In terms of policies, the government has done everything right. It has cleared projects that were stalled for the last few years. While the previous government did this too, macroeconomic conditions have to change significantly to drive projects full steam. Second, successful coal auctions are important as they solve two bottlenecks — issues relating to mining and power generation — in one stroke.

Third, labour laws in terms of administrative issues have been tackled through changes in regulation to ensure employees are not harassed.

Fourthly, the issue of land, though still far from being resolved, is at the stage of active debate where a reconciliation may be expected in time from the various constituents. Fifth, the passage of the bills for getting foreign direct investments (FDI) in railway infrastructure, defence equipment and enhanced levels in insurance was a major step in the last year. Finally, signing of the pact between the finance ministry and the Reserve Bank of India on the conduct of monetary policy means there will now be less controversy surrounding the motivations of interest rate policy.

The government’s ability to contribute to growth is through the Budget. The July FY15 Budget lacked any clear avenues of spending; it was more a case of putting the house in order.

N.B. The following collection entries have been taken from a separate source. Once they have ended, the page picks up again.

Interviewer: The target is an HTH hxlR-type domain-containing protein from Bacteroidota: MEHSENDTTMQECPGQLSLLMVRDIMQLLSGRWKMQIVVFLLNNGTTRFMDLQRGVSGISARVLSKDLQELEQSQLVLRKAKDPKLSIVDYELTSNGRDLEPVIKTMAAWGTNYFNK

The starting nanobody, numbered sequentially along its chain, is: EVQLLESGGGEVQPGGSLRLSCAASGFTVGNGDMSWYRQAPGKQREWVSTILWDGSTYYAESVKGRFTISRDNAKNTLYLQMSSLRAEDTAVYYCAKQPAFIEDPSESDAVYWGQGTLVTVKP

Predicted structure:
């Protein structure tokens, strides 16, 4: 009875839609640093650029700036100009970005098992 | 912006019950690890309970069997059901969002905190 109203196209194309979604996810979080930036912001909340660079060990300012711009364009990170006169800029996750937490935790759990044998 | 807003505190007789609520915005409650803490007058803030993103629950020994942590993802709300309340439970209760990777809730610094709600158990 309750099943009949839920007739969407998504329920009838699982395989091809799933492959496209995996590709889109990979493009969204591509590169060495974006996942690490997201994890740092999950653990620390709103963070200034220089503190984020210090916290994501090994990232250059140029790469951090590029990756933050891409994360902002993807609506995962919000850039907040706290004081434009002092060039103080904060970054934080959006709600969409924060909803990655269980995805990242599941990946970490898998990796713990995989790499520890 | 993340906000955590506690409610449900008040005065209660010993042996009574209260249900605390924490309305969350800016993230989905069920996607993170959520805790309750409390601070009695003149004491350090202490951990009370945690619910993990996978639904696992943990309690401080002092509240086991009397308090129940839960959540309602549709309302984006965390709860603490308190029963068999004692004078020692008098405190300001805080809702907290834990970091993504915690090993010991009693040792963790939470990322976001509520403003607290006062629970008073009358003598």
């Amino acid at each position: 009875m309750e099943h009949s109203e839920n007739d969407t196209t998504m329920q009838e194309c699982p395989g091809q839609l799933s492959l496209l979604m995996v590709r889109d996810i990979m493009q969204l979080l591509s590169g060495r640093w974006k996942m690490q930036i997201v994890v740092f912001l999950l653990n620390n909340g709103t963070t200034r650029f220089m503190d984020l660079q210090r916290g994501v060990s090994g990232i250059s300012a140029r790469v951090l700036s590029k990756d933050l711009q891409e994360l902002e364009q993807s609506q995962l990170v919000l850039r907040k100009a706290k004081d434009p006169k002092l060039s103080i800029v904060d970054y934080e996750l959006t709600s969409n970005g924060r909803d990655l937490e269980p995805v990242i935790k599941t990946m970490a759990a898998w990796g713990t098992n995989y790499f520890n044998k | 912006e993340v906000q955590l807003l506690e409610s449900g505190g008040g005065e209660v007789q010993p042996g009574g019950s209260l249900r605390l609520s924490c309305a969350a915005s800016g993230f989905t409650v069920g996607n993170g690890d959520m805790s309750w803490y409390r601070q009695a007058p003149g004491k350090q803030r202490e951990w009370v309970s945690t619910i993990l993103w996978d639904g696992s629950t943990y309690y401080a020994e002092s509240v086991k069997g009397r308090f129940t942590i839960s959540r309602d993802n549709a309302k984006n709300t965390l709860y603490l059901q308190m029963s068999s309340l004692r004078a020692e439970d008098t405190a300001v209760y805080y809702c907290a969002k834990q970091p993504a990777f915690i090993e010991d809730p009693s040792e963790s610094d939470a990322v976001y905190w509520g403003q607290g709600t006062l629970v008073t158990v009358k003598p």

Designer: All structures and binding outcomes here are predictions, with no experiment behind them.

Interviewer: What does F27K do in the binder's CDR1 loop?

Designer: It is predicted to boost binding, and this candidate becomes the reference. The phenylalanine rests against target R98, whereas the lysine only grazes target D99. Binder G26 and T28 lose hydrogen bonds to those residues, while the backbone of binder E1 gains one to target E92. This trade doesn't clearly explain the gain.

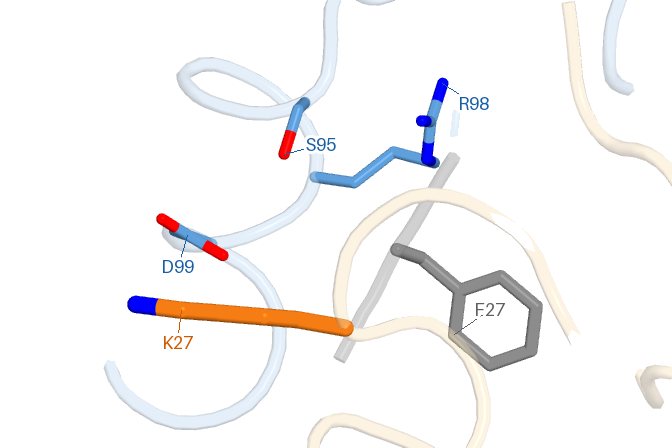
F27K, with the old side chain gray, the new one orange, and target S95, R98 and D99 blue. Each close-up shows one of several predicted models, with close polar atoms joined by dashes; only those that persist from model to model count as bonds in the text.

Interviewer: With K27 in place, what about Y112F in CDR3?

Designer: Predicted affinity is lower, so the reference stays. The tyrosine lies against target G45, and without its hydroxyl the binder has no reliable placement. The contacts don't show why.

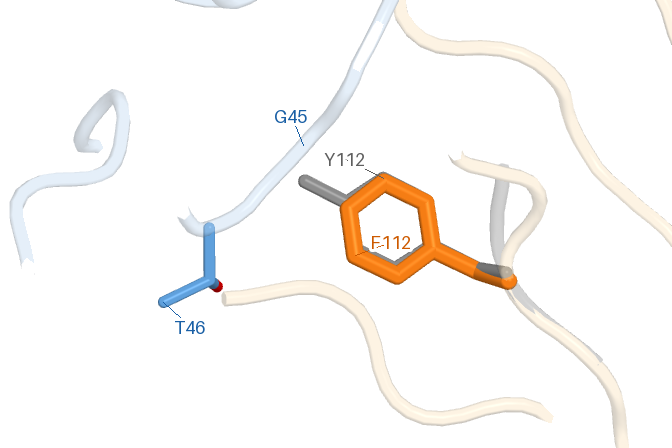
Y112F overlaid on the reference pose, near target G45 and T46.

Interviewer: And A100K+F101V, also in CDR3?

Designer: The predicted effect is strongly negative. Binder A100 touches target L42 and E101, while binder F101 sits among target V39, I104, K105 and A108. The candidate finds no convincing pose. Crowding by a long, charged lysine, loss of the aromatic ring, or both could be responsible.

But the FY16 Budget shows more spirit in terms of making the expenditure more effective, with the focus on spending on projects. Given that the Finance Commission has provided for higher allocations to the states, this implies that the Centre has kept only some flagship programmes within its purview — like the NREGA — and passed on the social welfare programmes to the states. This makes sense as most of what happens at the ground level has to come from the states and further, from the urban local bodies and panchayats. The real test is whether the government would be able to adhere to its capital expenditure targets. Quite significantly, the fiscal deficit for the next year is pegged at a pragmatic 3.9 per cent of the GDP, which means there is scope for some stimulus in these numbers.

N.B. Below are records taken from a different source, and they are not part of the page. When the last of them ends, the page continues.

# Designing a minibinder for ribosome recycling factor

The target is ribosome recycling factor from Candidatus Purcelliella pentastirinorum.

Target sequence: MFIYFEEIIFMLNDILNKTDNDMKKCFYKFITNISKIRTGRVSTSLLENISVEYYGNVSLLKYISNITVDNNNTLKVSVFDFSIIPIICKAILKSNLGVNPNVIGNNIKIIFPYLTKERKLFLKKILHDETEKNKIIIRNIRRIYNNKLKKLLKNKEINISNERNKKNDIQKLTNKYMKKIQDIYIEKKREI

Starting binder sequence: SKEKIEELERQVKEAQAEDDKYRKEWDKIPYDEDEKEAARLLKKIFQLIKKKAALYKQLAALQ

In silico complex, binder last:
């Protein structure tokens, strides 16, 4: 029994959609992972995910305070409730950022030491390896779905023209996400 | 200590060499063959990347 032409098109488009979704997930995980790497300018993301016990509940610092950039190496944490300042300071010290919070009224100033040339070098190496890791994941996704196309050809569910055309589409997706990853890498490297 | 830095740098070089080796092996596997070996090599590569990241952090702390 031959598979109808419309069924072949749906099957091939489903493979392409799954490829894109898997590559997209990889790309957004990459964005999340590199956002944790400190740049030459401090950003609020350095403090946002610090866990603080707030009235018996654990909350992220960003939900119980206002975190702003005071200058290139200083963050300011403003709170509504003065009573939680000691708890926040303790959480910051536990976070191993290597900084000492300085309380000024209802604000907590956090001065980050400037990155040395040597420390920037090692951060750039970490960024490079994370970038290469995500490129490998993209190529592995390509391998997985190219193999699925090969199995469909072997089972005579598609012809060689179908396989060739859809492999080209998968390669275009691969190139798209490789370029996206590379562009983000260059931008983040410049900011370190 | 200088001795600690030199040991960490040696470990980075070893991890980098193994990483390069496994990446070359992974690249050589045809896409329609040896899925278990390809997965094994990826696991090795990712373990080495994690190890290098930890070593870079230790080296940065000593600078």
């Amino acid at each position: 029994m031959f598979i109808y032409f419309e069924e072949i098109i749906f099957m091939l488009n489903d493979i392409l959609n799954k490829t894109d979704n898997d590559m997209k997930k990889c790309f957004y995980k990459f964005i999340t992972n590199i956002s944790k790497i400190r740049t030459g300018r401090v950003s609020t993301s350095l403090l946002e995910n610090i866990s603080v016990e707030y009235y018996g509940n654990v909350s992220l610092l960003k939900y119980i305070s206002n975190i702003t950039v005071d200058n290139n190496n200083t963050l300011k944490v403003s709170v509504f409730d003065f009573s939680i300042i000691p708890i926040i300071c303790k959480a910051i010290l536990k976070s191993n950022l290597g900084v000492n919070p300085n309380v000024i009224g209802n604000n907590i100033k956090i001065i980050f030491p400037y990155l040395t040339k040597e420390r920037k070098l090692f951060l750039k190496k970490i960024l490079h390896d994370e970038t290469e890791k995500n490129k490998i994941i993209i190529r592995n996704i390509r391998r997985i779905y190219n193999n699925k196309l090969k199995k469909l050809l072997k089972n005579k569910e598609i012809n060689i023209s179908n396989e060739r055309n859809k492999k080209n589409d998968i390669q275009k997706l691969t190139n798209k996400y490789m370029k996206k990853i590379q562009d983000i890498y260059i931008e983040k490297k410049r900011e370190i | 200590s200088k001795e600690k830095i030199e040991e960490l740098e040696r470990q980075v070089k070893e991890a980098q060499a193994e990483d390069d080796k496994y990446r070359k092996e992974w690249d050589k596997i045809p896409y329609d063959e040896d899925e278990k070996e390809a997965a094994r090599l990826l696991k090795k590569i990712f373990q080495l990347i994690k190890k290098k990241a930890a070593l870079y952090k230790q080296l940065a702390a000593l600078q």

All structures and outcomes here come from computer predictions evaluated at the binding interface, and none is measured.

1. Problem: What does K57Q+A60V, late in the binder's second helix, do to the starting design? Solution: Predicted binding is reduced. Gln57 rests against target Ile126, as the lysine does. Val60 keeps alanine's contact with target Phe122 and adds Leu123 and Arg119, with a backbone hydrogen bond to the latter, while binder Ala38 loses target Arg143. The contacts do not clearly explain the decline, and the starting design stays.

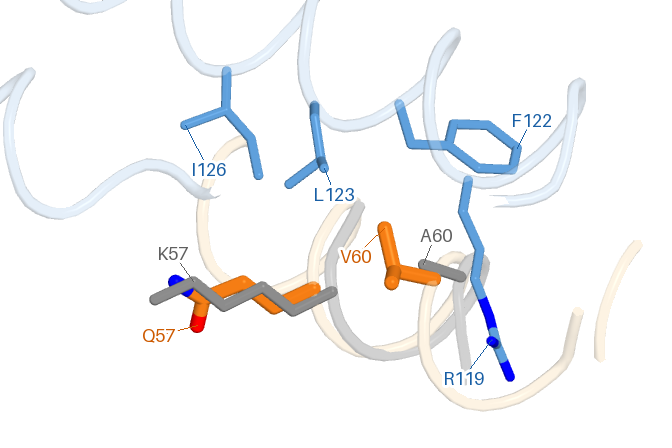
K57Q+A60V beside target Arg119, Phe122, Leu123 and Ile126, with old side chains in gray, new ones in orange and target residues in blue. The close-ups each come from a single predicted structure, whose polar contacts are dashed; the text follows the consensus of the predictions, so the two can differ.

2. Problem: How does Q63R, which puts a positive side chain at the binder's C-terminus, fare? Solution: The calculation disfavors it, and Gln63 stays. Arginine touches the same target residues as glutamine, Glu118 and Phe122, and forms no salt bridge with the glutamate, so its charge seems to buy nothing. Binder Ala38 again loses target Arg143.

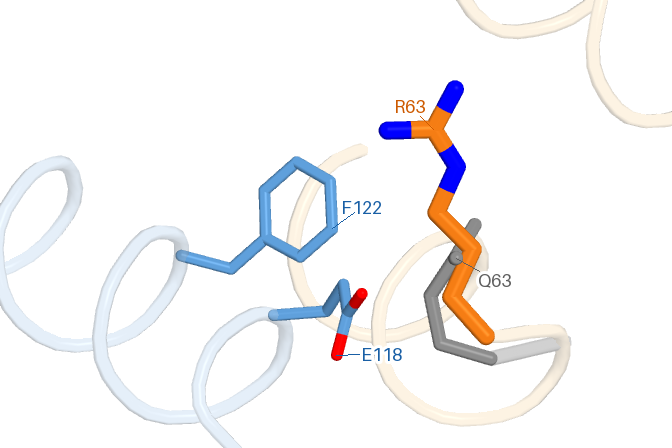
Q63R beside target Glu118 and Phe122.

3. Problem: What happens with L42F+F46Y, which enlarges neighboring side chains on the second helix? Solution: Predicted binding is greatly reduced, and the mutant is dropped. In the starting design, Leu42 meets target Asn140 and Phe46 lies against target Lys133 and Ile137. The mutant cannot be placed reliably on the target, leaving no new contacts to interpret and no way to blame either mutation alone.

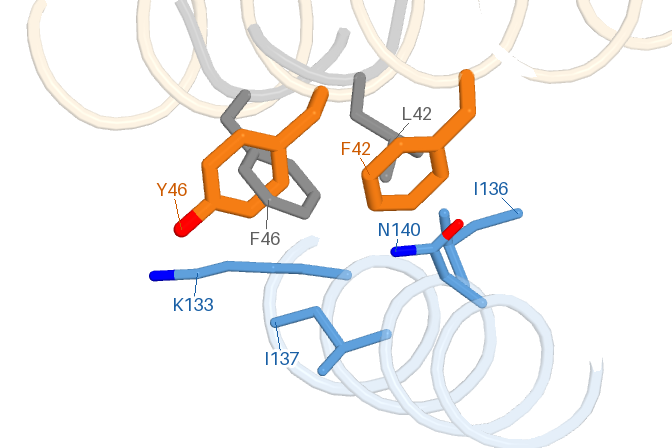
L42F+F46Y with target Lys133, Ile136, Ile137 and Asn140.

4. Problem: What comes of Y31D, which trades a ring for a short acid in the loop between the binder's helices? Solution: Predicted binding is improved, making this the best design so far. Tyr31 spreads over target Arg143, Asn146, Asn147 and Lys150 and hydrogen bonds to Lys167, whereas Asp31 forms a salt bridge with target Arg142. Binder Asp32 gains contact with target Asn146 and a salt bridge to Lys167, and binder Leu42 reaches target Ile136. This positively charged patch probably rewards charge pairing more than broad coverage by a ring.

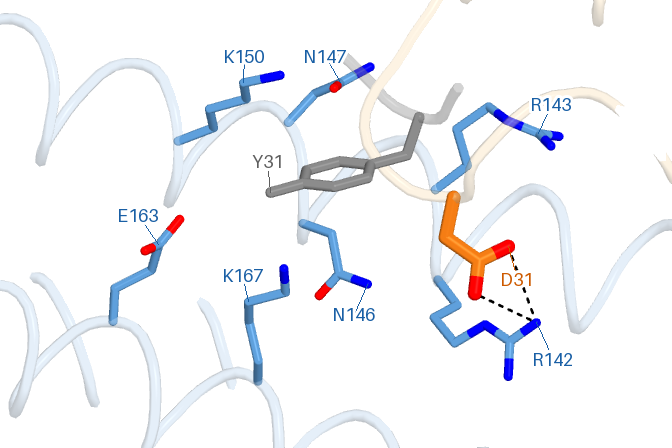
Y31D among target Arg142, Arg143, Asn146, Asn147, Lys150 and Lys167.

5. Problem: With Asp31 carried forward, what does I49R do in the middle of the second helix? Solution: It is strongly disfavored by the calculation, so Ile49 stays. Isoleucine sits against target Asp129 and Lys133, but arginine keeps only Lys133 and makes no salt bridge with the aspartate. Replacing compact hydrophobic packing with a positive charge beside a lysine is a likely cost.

Caution, however, has to be exercised on two fronts before showering praises. First, the concept of Make in India is a broad theme the government is working with. While there have been debates on what this initiative means, the fact is that this theme or slogan is a broadsheet for attaining goals across sectors. The steps the government has taken to ensure ease of doing business and enable reforms should help realise this dream. But there are no specific allocations in terms of money, incentives or reforms to make this broadsheet happen and hence, the two cannot be linked. The response has to come from the private sector.

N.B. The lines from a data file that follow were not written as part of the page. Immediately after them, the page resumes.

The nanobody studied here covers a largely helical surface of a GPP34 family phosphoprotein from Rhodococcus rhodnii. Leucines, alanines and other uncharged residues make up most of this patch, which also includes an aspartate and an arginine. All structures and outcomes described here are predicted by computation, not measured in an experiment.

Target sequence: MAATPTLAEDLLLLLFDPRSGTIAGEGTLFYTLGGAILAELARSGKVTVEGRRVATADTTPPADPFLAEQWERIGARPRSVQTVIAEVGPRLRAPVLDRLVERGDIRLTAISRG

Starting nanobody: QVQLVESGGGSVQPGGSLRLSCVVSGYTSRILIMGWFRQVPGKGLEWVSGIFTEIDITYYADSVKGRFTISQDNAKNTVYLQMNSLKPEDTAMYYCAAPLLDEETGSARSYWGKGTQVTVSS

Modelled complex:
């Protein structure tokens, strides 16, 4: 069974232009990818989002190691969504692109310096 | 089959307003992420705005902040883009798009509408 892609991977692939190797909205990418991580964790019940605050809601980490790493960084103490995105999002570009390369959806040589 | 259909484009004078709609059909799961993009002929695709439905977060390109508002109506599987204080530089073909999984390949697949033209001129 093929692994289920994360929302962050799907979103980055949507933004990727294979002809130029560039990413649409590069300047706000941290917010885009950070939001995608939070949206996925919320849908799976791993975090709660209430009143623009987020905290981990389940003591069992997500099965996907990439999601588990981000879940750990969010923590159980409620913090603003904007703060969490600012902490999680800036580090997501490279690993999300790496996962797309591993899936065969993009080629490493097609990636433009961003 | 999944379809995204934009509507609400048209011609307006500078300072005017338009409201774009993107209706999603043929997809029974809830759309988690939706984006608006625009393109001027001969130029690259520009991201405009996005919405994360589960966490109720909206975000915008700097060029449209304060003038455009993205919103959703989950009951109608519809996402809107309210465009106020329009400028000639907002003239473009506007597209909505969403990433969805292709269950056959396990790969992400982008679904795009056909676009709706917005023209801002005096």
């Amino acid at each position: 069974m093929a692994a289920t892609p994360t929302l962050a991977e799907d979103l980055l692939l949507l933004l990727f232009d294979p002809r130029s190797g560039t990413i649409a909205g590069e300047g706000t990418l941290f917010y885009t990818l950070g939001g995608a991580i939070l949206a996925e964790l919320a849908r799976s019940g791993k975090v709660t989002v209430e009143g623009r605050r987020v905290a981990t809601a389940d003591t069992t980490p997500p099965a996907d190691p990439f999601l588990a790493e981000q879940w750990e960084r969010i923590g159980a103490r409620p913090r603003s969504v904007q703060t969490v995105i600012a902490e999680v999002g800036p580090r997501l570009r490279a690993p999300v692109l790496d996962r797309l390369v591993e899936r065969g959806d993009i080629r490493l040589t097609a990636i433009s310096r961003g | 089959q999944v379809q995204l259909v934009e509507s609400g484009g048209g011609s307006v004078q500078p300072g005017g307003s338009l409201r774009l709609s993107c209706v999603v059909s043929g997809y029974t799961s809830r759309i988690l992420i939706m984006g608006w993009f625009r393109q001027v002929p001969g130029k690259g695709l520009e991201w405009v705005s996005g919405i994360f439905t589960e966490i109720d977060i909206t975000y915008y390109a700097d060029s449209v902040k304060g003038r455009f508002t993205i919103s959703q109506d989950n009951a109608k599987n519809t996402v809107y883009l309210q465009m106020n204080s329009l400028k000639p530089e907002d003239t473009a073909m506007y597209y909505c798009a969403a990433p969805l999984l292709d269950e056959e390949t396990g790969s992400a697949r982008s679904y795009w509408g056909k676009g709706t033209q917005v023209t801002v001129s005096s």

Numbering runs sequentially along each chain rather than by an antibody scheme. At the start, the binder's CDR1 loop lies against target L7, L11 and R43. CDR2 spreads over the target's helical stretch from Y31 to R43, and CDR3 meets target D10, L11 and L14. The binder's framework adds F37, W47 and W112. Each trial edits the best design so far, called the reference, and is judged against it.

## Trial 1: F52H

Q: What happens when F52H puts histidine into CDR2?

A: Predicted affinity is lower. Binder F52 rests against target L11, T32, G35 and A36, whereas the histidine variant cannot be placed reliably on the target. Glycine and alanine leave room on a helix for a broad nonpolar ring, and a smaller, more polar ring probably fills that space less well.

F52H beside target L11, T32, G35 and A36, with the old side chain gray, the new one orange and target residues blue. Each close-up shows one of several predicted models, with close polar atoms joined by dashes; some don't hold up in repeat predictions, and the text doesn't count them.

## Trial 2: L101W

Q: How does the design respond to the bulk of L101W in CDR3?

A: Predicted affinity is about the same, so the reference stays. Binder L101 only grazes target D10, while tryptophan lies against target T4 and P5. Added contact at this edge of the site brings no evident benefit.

Second, in terms of economic numbers serendipity has contributed to better performance. The revision of the GDP methodology has not found any takers, causing some embarrassment for the government, when we argue now that the economy is better off, and was so, even in FY14, even though that was probably one of the lowest points in our contemporary economic history.  Inflation has cooled down not because of higher interest rates or productivity but a chance crash in global oil prices and a high base effect for agricultural commodities that now manifest in lower prices. Lower prices of onions and tomatoes —high prices of which, in the past, were the culprits for high inflation — cannot be credited to any authority.

Similarly, a stronger current account deficit is the result of a drop in oil prices leading to a fall in imports. But the fact that exports have also declined means this is more of a statistical phenomenon rather than economies in use of imports, and a definite push or enhanced demand for exports. Higher forex reserves are due to excessive liquidity in the market due to quantitative easing programmes all over, which have helped emerging markets, including India.

Speaking dispassionately, the government has done very well on what may be practically expected from it. Maintaining focus on incomplete themes that require legislative acquiescence, reinforcing an efficient bureaucracy and spending appropriately on capital projects will, more realistically, embellish the performance parameters in FY16.